Action item: For every line in the material below that holds "keeps", report the line.

===== Material for this exercise =====

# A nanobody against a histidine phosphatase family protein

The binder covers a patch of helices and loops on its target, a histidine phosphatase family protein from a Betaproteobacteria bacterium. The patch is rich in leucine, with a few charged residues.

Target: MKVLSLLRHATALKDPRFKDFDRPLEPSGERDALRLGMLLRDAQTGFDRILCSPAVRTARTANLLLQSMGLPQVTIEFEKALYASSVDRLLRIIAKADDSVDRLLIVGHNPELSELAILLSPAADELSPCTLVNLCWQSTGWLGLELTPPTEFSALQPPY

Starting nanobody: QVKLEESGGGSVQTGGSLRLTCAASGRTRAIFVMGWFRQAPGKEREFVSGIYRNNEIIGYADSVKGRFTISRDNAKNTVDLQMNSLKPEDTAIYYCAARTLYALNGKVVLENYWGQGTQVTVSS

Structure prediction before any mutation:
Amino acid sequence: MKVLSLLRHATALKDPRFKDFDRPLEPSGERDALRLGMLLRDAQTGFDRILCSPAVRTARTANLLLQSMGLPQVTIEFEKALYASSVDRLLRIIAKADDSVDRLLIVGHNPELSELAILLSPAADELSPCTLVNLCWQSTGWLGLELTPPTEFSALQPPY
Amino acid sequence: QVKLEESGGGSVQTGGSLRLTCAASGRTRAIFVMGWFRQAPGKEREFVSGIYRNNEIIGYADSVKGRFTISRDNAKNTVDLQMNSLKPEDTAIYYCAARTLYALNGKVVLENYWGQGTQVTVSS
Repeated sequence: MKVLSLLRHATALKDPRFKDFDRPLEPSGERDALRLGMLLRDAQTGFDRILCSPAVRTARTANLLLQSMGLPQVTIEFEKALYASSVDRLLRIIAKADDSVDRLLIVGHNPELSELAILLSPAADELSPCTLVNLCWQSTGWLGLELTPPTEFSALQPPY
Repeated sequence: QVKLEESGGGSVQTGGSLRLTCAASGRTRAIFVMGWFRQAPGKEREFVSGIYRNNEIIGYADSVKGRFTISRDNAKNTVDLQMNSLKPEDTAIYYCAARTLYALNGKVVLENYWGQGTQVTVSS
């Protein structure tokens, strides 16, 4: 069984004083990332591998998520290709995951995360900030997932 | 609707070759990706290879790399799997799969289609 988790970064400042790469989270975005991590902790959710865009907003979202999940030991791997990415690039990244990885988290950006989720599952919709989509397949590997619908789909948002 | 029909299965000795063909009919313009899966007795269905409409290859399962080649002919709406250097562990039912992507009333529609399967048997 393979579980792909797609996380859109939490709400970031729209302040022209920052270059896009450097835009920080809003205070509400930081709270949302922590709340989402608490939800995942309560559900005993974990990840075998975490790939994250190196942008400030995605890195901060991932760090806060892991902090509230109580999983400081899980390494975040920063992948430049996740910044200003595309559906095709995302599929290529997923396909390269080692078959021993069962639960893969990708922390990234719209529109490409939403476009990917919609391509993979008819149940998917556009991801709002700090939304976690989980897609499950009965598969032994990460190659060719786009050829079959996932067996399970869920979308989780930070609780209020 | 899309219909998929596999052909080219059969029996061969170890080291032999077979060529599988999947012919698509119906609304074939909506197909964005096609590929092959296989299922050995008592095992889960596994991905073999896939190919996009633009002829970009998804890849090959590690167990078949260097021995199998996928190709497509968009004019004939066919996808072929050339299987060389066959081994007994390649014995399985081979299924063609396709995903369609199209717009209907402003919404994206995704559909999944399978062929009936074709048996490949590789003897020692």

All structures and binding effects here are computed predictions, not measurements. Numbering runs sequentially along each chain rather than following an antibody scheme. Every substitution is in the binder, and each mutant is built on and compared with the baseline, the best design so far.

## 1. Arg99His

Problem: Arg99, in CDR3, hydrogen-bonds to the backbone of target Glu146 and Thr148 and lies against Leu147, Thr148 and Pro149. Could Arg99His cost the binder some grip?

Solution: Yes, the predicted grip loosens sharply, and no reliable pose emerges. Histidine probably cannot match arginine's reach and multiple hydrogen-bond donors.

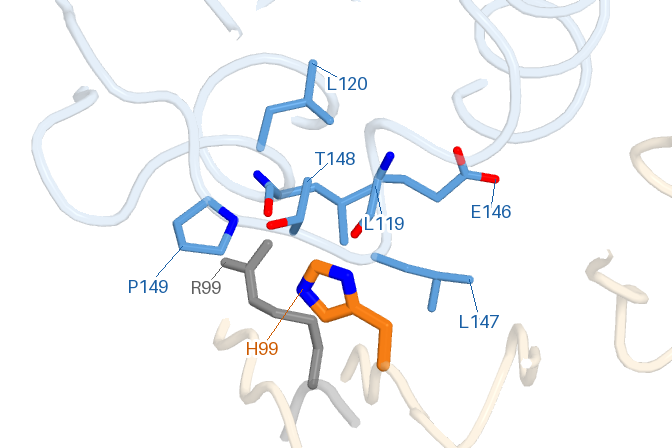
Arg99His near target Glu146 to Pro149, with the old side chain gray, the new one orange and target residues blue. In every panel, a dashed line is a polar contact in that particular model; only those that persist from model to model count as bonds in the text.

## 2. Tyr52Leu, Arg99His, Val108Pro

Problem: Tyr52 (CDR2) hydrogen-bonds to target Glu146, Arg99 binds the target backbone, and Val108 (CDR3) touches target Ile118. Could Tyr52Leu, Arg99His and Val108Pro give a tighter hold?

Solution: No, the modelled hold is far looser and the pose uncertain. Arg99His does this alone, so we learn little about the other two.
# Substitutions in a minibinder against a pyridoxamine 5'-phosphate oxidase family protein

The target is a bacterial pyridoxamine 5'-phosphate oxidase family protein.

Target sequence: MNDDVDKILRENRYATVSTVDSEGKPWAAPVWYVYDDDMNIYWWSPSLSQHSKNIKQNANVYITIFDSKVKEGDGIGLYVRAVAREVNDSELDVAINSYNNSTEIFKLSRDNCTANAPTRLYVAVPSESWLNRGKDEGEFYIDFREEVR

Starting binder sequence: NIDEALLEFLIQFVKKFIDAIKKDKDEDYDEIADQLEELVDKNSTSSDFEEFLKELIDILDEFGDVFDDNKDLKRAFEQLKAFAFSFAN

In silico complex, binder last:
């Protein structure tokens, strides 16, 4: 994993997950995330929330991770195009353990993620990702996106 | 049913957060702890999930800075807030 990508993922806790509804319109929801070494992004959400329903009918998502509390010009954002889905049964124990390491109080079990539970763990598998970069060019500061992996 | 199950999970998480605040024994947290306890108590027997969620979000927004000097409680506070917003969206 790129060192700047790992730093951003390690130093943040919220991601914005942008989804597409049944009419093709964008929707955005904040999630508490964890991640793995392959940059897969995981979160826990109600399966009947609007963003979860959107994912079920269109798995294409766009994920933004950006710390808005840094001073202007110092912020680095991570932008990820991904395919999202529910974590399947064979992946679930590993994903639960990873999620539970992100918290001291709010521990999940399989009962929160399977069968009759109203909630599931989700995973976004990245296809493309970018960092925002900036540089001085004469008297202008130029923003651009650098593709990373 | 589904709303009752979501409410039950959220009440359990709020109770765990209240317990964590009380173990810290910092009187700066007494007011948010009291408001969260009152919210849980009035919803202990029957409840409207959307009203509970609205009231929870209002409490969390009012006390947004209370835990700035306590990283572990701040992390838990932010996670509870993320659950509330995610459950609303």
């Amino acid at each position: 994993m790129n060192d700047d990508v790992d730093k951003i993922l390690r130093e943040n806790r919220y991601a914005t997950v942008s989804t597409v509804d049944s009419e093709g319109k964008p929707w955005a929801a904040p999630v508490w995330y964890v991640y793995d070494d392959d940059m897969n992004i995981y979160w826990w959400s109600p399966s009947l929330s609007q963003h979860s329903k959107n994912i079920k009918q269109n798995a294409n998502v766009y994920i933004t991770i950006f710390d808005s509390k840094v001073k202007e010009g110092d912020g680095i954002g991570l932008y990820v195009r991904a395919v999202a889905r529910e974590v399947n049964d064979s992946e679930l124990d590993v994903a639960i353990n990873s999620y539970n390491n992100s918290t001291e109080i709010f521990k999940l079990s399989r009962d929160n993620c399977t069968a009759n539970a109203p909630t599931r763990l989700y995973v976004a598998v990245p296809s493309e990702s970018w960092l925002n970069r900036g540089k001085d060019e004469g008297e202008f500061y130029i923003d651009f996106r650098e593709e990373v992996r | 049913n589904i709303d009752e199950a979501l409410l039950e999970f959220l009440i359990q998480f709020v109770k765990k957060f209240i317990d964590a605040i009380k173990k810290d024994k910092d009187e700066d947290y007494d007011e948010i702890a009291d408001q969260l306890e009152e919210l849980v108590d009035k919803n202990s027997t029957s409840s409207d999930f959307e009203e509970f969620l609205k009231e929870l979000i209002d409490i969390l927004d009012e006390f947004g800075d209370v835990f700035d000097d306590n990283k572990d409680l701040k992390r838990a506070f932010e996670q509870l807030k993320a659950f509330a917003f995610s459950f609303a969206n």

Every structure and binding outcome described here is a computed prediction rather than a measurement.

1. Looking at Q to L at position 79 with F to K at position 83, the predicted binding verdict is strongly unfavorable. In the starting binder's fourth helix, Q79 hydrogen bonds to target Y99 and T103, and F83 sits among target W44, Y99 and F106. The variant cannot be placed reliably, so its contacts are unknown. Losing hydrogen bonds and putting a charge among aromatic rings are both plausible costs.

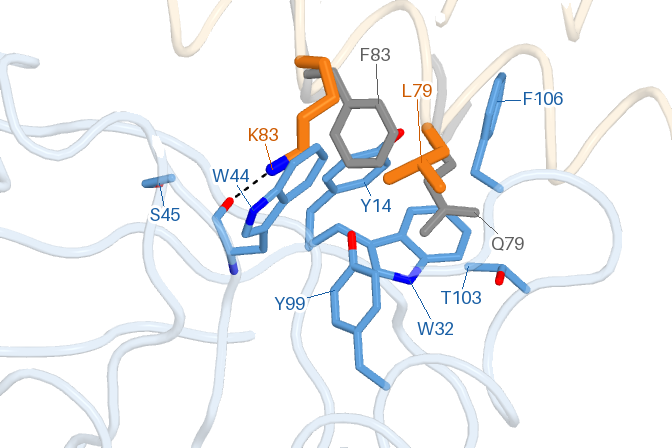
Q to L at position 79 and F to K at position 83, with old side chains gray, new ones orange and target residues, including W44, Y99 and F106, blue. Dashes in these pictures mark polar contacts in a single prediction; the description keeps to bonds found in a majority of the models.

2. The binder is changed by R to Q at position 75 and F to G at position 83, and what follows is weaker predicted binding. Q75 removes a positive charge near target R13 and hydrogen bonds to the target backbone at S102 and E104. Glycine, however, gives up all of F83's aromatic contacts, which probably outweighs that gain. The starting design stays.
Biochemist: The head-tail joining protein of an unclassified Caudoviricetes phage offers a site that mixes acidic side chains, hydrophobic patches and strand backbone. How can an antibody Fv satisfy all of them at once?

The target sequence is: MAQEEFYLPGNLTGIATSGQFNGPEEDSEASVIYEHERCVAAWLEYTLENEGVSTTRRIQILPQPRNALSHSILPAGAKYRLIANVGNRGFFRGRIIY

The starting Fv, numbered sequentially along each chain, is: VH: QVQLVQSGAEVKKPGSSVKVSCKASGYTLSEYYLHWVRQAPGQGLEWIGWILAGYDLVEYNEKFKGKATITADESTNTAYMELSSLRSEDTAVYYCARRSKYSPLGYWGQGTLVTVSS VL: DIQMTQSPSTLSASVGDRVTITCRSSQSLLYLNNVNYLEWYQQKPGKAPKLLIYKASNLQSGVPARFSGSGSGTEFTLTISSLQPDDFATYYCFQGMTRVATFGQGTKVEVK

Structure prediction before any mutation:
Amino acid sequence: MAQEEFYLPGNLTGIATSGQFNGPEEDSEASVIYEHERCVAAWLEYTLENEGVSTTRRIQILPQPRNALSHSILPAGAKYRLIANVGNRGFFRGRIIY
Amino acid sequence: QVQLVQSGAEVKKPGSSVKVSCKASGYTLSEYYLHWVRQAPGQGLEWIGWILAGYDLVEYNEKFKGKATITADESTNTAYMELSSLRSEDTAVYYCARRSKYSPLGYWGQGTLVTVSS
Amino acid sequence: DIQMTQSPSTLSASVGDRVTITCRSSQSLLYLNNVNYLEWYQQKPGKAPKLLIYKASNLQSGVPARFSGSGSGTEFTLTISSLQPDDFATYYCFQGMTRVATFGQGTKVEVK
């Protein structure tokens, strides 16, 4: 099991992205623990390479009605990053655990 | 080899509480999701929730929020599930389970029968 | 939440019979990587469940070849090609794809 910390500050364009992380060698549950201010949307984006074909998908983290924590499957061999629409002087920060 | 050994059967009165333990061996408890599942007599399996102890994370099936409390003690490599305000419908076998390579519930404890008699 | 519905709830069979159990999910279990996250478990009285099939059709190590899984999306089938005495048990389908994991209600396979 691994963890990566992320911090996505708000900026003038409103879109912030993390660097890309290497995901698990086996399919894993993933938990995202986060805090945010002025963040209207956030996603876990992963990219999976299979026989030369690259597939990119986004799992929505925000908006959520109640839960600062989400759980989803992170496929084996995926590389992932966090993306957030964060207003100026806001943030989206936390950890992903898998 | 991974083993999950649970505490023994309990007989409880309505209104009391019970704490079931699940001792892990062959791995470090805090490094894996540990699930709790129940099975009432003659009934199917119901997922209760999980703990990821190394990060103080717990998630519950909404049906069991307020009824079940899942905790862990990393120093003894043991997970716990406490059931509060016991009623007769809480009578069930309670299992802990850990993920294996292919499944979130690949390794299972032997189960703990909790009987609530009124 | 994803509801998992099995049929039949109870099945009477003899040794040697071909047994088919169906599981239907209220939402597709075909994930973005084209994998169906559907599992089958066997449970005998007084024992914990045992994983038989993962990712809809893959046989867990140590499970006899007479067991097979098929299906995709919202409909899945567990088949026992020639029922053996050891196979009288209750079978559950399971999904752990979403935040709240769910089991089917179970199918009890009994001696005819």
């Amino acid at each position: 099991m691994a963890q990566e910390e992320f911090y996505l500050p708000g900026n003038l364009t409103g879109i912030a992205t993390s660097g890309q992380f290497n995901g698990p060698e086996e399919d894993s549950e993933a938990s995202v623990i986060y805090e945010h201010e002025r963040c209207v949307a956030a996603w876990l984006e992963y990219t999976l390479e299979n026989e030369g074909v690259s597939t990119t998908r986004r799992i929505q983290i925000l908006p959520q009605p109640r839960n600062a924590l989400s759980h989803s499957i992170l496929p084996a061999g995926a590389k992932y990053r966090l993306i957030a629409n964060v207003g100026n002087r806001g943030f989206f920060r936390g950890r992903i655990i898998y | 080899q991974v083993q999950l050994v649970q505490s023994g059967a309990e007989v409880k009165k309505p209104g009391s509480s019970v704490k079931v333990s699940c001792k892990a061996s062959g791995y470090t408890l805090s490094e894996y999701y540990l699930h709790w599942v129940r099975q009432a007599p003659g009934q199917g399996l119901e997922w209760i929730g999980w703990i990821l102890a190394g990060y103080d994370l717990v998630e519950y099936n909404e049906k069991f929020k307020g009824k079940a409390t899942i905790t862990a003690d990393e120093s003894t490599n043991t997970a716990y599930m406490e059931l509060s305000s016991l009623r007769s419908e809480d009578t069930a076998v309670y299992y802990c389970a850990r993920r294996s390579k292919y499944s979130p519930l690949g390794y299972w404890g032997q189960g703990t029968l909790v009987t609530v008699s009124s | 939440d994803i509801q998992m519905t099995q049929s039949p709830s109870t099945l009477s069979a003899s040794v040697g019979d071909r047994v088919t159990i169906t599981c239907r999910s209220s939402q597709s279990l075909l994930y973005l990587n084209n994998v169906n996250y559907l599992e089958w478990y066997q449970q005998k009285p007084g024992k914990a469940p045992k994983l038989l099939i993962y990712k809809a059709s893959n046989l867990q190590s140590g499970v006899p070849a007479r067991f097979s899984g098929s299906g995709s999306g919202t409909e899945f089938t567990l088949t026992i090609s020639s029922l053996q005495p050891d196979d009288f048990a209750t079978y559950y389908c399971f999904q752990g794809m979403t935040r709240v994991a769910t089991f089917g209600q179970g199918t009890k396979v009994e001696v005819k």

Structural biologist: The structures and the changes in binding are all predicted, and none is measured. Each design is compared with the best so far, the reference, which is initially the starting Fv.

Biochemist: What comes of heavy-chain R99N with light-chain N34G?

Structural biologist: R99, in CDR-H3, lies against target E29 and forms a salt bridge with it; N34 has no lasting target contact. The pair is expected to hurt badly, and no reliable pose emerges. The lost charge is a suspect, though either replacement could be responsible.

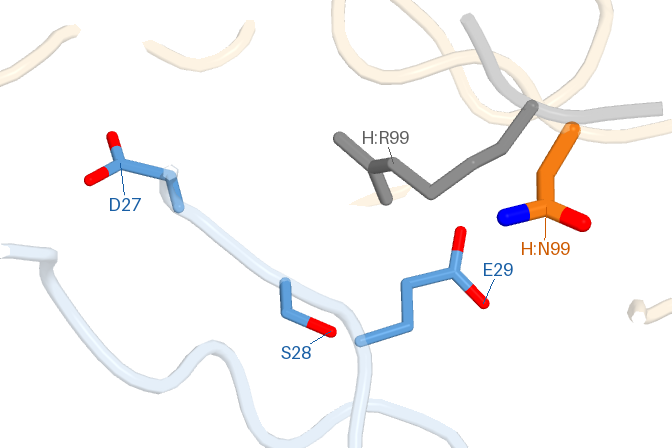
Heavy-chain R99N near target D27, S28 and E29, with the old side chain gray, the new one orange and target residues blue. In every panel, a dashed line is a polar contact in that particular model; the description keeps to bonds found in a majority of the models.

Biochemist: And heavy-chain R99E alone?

=====

Answer:
Q to L at position 79 and F to K at position 83, with old side chains gray, new ones orange and target residues, including W44, Y99 and F106, blue. Dashes in these pictures mark polar contacts in a single prediction; the description keeps to bonds found in a majority of the models.
Heavy-chain R99N near target D27, S28 and E29, with the old side chain gray, the new one orange and target residues blue. In every panel, a dashed line is a polar contact in that particular model; the description keeps to bonds found in a majority of the models.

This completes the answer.